When children with asthma get the flu, they often land in the hospital gasping for air. Researchers at Children’s Hospital Boston have found a previously unknown biological pathway explaining why influenza induces asthma attacks. Studies in a mouse model, published online May 29 by the journal Nature Immunology, reveal that influenza activates a newly recognized group of immune cells called natural helper cells – presenting a completely new set of drug targets for asthma.
If activation of these cells, or their asthma-inducing secretions, could be blocked, asthmatic children could be more effectively protected when they get the flu and possibly other viral infections, says senior investigator Dale Umetsu, MD, PhD, of Children’s Division of Immunology.
Although most asthma is allergic in nature, attacks triggered by viral infection tend to be what put children in the hospital, reflecting the fact that this type of asthma isn’t well controlled by existing drugs.
“Virtually 100 percent of asthmatics get worse with a viral infection,” says Umetsu. “We really didn’t know how that happened, but now we have an explanation, at least for influenza.”
Natural helper cells were first, very recently, discovered in the intestines and are recognized to play a role in fighting parasitic worm infections as part of the innate immune system (our first line of immune defense).
“Since the lung is related to the gut – both are exposed to the environment – we asked if natural helper cells might also be in the lung and be important in asthma,” Umetsu says.
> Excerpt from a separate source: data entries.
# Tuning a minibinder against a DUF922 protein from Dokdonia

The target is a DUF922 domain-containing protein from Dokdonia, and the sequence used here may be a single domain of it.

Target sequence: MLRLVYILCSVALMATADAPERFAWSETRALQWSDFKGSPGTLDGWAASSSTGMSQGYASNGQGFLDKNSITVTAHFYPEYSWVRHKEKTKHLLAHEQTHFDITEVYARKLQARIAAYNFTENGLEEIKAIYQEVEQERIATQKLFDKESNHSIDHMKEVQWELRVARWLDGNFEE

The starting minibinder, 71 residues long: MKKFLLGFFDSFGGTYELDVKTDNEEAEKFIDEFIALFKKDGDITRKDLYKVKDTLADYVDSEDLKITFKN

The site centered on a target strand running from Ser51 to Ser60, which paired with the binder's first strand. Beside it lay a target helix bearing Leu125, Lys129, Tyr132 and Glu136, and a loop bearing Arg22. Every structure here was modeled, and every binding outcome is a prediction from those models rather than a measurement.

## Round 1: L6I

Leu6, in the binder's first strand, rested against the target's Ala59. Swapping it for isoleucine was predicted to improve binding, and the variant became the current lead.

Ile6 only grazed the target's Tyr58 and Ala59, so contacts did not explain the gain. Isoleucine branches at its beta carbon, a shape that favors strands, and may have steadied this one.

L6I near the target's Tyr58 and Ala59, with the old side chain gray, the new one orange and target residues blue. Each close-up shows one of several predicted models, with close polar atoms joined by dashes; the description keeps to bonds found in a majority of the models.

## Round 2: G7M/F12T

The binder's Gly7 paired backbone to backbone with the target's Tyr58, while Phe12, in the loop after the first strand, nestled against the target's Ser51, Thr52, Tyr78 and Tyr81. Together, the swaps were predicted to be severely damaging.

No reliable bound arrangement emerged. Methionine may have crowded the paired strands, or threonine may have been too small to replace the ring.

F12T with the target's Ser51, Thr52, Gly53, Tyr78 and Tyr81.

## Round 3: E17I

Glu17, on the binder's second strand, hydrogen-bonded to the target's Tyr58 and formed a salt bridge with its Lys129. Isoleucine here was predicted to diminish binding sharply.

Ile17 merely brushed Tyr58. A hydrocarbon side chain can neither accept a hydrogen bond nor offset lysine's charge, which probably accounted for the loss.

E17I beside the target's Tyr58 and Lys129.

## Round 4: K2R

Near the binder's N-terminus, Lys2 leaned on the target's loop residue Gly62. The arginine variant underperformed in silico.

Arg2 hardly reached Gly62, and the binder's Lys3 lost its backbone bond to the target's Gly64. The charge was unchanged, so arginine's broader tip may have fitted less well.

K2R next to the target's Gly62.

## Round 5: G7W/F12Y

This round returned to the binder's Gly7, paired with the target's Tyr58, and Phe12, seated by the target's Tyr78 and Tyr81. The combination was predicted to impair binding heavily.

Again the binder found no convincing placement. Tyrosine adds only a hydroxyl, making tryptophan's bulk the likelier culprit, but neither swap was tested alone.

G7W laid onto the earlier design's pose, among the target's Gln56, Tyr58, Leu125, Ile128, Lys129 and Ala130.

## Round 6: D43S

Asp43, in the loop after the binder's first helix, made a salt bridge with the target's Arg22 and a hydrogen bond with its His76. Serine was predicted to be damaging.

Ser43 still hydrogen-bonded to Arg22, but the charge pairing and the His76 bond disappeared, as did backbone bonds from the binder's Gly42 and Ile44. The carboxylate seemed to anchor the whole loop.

Subsequent experiments, led by first authors Ya-Jen Chang, PhD, and Hye Young Kim, PhD, in Umetsu’s lab, showed that the cells are indeed in the lung in a mouse model of influenza-induced asthma, but not in allergic asthma. The model showed that influenza A infection stimulates production of a compound called IL-33 that activates natural helper cells, which then secrete asthma-inducing compounds.
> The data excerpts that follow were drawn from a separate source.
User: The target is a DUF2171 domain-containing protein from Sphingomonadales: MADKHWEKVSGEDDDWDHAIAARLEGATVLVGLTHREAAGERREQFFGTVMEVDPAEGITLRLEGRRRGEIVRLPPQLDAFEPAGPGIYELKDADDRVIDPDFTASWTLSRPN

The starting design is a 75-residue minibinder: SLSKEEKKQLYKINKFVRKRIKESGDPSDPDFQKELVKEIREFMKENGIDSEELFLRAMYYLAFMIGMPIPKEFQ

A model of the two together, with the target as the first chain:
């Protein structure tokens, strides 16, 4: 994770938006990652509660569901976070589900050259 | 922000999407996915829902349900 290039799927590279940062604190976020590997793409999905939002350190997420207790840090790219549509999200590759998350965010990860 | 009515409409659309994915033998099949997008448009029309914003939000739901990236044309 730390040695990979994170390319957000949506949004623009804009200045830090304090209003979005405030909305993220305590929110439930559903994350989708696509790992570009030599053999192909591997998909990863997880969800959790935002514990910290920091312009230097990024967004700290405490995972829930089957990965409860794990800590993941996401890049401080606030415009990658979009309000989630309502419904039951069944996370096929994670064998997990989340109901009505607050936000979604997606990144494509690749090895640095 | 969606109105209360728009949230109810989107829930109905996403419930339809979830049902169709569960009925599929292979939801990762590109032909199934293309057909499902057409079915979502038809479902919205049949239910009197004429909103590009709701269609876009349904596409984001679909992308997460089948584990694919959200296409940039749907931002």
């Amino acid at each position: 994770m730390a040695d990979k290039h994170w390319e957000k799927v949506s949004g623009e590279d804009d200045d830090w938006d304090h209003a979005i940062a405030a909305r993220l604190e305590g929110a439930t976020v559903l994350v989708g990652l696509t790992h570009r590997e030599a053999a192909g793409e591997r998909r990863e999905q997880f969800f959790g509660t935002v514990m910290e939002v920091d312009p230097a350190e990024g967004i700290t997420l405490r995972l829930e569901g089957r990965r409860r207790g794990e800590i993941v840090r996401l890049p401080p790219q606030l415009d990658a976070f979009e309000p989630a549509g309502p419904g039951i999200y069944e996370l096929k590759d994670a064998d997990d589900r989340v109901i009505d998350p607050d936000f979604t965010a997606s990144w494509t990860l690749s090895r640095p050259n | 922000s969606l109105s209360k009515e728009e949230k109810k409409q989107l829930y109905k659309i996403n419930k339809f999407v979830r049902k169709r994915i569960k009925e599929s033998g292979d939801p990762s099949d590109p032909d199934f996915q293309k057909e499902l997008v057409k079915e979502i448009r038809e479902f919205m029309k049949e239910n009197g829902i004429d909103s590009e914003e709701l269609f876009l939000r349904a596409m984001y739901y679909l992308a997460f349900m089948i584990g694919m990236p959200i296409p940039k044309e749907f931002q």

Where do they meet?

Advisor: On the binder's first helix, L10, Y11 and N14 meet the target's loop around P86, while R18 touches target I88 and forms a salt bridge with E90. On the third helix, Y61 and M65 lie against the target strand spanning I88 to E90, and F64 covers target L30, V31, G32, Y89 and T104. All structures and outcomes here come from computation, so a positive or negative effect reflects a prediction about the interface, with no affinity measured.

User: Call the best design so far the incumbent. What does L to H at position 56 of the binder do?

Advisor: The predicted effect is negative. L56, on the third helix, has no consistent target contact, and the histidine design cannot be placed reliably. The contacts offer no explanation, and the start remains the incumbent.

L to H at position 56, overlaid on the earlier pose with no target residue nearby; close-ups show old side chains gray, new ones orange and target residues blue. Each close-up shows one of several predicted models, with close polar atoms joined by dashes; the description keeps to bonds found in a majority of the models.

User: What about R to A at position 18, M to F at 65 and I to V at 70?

“Without these cells being activated, infection did not cause airway hyperreactivity, the cardinal feature of asthma,” Umetsu says. “Now we can start to think of this pathway as a target – IL-33, the natural helper cell itself or the factors it produces.”
Personalized medicine in asthma?
The study adds to a growing understanding of asthma as a collection of different processes, all causing airways to become twitchy and constricted. “In mouse models we’re finding very distinct pathways,” Umetsu says.
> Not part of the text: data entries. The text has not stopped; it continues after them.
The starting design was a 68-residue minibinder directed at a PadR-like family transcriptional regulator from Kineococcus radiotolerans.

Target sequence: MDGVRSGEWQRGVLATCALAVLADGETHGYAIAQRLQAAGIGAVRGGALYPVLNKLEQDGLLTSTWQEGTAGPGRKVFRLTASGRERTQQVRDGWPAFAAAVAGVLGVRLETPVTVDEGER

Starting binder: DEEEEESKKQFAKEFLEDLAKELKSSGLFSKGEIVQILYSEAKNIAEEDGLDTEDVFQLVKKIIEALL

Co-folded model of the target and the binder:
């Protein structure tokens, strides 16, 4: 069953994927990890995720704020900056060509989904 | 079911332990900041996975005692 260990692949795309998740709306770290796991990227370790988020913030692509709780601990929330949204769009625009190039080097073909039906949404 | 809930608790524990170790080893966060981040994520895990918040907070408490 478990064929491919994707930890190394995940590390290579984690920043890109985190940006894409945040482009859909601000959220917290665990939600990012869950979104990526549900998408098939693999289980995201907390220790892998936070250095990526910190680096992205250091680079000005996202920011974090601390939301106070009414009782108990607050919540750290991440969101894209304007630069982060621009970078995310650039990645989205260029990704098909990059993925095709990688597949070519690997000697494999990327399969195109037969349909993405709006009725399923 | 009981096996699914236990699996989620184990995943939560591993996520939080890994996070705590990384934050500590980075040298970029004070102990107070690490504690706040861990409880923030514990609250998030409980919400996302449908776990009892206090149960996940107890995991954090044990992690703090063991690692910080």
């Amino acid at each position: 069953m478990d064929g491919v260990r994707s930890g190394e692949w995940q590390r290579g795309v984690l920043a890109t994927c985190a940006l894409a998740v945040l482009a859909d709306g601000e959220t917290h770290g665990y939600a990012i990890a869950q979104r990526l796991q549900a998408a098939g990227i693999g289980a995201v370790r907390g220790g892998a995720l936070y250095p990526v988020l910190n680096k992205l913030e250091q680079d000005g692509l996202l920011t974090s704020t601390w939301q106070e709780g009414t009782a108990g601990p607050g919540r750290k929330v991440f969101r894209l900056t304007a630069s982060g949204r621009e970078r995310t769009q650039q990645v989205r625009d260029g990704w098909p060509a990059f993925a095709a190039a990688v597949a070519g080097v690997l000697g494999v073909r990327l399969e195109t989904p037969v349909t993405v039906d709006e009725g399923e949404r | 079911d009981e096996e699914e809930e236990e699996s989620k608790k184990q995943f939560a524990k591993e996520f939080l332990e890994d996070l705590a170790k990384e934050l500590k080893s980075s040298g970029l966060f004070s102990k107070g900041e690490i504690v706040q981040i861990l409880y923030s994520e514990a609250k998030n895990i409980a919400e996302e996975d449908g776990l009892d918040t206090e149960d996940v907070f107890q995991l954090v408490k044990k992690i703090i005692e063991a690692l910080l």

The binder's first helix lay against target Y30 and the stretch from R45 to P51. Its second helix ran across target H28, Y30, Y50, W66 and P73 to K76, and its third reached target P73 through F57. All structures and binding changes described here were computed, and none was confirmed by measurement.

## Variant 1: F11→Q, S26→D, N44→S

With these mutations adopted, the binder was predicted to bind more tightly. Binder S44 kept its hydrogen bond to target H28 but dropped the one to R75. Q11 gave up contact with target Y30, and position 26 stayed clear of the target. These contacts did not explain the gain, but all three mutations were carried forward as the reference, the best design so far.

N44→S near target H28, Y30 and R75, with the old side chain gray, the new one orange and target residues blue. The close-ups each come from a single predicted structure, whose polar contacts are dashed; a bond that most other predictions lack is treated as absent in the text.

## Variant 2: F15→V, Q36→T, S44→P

Most asthma-control drugs, such as inhaled corticosteroids, act on the best-known pathway, which involves immune cells known as TH2 cells, and which is important in allergic asthma. However, Umetsu’s team showed in 2006 that a second group of cells, known as natural killer T-cells (NKT cells), are also important in asthma, and demonstrated their presence in the lungs of asthma patients. NKT cells, they showed, can function independently of TH2 cells, for example, when asthma is induced with ozone, a major component of air pollution. Compounds targeting NKT cells are now in preclinical development.
The recognition now of a third pathway for asthma, involving natural helper cells, may reflect the diversity of triggers for asthma seen in patients.
“Clinically, we knew there were different asthma triggers, but we thought there was only one pathway for asthma,” Umetsu says, adding that all of the identified pathways can coexist in one person. “We need to understand the specific asthma pathways present in each individual with asthma and when they are triggered, so we can give the right treatment at the right time.”